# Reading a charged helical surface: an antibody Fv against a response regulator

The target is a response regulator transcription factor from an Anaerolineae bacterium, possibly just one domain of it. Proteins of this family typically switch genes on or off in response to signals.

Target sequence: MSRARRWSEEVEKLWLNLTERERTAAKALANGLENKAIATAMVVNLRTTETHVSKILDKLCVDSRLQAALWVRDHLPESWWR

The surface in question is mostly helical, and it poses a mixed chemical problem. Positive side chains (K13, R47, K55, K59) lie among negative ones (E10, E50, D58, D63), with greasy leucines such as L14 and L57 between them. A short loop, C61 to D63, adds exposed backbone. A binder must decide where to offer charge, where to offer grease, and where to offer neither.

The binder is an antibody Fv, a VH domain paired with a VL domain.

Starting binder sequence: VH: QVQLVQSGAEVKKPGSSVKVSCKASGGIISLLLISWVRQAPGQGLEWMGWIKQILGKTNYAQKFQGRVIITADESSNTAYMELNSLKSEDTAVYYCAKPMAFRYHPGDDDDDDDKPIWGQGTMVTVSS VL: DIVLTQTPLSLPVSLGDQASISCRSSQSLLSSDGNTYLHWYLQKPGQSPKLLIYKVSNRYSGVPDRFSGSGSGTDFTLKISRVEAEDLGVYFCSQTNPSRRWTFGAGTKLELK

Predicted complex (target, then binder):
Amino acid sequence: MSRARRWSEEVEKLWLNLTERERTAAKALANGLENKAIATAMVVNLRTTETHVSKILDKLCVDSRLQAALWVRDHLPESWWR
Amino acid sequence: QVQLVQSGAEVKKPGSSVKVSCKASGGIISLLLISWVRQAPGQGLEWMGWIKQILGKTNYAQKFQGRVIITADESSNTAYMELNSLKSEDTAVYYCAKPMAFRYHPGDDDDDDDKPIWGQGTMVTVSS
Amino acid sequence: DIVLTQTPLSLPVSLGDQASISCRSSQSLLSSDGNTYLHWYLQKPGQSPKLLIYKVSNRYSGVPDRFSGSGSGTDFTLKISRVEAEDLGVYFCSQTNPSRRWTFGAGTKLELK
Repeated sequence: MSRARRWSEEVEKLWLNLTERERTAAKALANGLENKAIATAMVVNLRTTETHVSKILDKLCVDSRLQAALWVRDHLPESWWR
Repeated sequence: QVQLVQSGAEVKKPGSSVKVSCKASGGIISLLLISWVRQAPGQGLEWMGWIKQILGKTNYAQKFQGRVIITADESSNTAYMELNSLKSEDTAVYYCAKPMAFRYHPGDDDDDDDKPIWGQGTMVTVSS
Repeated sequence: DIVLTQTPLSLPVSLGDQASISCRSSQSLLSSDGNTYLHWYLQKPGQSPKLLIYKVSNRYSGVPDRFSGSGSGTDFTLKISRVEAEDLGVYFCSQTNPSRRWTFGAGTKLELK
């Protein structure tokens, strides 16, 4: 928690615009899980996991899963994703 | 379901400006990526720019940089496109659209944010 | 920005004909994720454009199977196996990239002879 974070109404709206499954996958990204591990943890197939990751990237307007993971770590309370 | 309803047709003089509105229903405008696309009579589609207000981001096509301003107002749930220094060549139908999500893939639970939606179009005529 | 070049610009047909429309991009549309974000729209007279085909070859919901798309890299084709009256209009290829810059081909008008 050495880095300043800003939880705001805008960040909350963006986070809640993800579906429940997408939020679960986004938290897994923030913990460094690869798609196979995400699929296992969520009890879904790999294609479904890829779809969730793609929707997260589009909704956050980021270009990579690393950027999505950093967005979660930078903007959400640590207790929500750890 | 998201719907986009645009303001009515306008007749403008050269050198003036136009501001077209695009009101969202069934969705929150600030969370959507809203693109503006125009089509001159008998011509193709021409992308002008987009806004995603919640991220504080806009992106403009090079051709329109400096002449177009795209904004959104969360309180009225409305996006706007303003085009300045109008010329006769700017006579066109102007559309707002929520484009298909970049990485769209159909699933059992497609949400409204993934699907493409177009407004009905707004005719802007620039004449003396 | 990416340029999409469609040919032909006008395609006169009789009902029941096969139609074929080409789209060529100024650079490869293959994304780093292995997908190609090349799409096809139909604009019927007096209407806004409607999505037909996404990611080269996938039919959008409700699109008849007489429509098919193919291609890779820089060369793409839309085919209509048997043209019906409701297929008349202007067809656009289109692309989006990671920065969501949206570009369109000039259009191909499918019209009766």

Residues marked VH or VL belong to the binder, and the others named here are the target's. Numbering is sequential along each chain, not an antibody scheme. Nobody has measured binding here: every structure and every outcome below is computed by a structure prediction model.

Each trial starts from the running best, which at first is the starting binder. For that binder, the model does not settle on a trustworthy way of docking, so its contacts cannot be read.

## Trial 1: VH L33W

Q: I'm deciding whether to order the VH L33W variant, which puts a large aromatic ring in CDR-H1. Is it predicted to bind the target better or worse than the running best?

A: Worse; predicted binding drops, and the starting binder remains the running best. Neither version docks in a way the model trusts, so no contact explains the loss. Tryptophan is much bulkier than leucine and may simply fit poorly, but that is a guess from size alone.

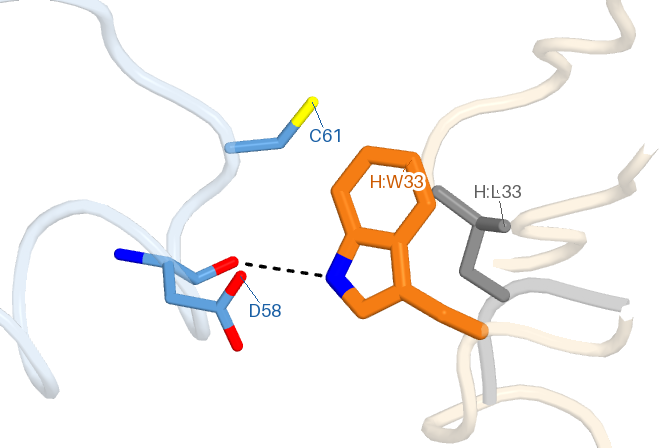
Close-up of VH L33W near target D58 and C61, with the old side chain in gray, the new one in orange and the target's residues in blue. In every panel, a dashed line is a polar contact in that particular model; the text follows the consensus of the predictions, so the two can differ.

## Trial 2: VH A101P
= = = =
● **WHAT IS BEING ASKED**: The preceding entries are to be returned verbatim, with every picture excluded.

● **RESULT**:
# Reading a charged helical surface: an antibody Fv against a response regulator

The target is a response regulator transcription factor from an Anaerolineae bacterium, possibly just one domain of it. Proteins of this family typically switch genes on or off in response to signals.

Target sequence: MSRARRWSEEVEKLWLNLTERERTAAKALANGLENKAIATAMVVNLRTTETHVSKILDKLCVDSRLQAALWVRDHLPESWWR

The surface in question is mostly helical, and it poses a mixed chemical problem. Positive side chains (K13, R47, K55, K59) lie among negative ones (E10, E50, D58, D63), with greasy leucines such as L14 and L57 between them. A short loop, C61 to D63, adds exposed backbone. A binder must decide where to offer charge, where to offer grease, and where to offer neither.

The binder is an antibody Fv, a VH domain paired with a VL domain.

Starting binder sequence: VH: QVQLVQSGAEVKKPGSSVKVSCKASGGIISLLLISWVRQAPGQGLEWMGWIKQILGKTNYAQKFQGRVIITADESSNTAYMELNSLKSEDTAVYYCAKPMAFRYHPGDDDDDDDKPIWGQGTMVTVSS VL: DIVLTQTPLSLPVSLGDQASISCRSSQSLLSSDGNTYLHWYLQKPGQSPKLLIYKVSNRYSGVPDRFSGSGSGTDFTLKISRVEAEDLGVYFCSQTNPSRRWTFGAGTKLELK

Predicted complex (target, then binder):
Amino acid sequence: MSRARRWSEEVEKLWLNLTERERTAAKALANGLENKAIATAMVVNLRTTETHVSKILDKLCVDSRLQAALWVRDHLPESWWR
Amino acid sequence: QVQLVQSGAEVKKPGSSVKVSCKASGGIISLLLISWVRQAPGQGLEWMGWIKQILGKTNYAQKFQGRVIITADESSNTAYMELNSLKSEDTAVYYCAKPMAFRYHPGDDDDDDDKPIWGQGTMVTVSS
Amino acid sequence: DIVLTQTPLSLPVSLGDQASISCRSSQSLLSSDGNTYLHWYLQKPGQSPKLLIYKVSNRYSGVPDRFSGSGSGTDFTLKISRVEAEDLGVYFCSQTNPSRRWTFGAGTKLELK
Repeated sequence: MSRARRWSEEVEKLWLNLTERERTAAKALANGLENKAIATAMVVNLRTTETHVSKILDKLCVDSRLQAALWVRDHLPESWWR
Repeated sequence: QVQLVQSGAEVKKPGSSVKVSCKASGGIISLLLISWVRQAPGQGLEWMGWIKQILGKTNYAQKFQGRVIITADESSNTAYMELNSLKSEDTAVYYCAKPMAFRYHPGDDDDDDDKPIWGQGTMVTVSS
Repeated sequence: DIVLTQTPLSLPVSLGDQASISCRSSQSLLSSDGNTYLHWYLQKPGQSPKLLIYKVSNRYSGVPDRFSGSGSGTDFTLKISRVEAEDLGVYFCSQTNPSRRWTFGAGTKLELK
């Protein structure tokens, strides 16, 4: 928690615009899980996991899963994703 | 379901400006990526720019940089496109659209944010 | 920005004909994720454009199977196996990239002879 974070109404709206499954996958990204591990943890197939990751990237307007993971770590309370 | 309803047709003089509105229903405008696309009579589609207000981001096509301003107002749930220094060549139908999500893939639970939606179009005529 | 070049610009047909429309991009549309974000729209007279085909070859919901798309890299084709009256209009290829810059081909008008 050495880095300043800003939880705001805008960040909350963006986070809640993800579906429940997408939020679960986004938290897994923030913990460094690869798609196979995400699929296992969520009890879904790999294609479904890829779809969730793609929707997260589009909704956050980021270009990579690393950027999505950093967005979660930078903007959400640590207790929500750890 | 998201719907986009645009303001009515306008007749403008050269050198003036136009501001077209695009009101969202069934969705929150600030969370959507809203693109503006125009089509001159008998011509193709021409992308002008987009806004995603919640991220504080806009992106403009090079051709329109400096002449177009795209904004959104969360309180009225409305996006706007303003085009300045109008010329006769700017006579066109102007559309707002929520484009298909970049990485769209159909699933059992497609949400409204993934699907493409177009407004009905707004005719802007620039004449003396 | 990416340029999409469609040919032909006008395609006169009789009902029941096969139609074929080409789209060529100024650079490869293959994304780093292995997908190609090349799409096809139909604009019927007096209407806004409607999505037909996404990611080269996938039919959008409700699109008849007489429509098919193919291609890779820089060369793409839309085919209509048997043209019906409701297929008349202007067809656009289109692309989006990671920065969501949206570009369109000039259009191909499918019209009766």

Residues marked VH or VL belong to the binder, and the others named here are the target's. Numbering is sequential along each chain, not an antibody scheme. Nobody has measured binding here: every structure and every outcome below is computed by a structure prediction model.

Each trial starts from the running best, which at first is the starting binder. For that binder, the model does not settle on a trustworthy way of docking, so its contacts cannot be read.

## Trial 1: VH L33W

Q: I'm deciding whether to order the VH L33W variant, which puts a large aromatic ring in CDR-H1. Is it predicted to bind the target better or worse than the running best?

A: Worse; predicted binding drops, and the starting binder remains the running best. Neither version docks in a way the model trusts, so no contact explains the loss. Tryptophan is much bulkier than leucine and may simply fit poorly, but that is a guess from size alone.

Close-up of VH L33W near target D58 and C61, with the old side chain in gray, the new one in orange and the target's residues in blue. In every panel, a dashed line is a polar contact in that particular model; the text follows the consensus of the predictions, so the two can differ.

## Trial 2: VH A101P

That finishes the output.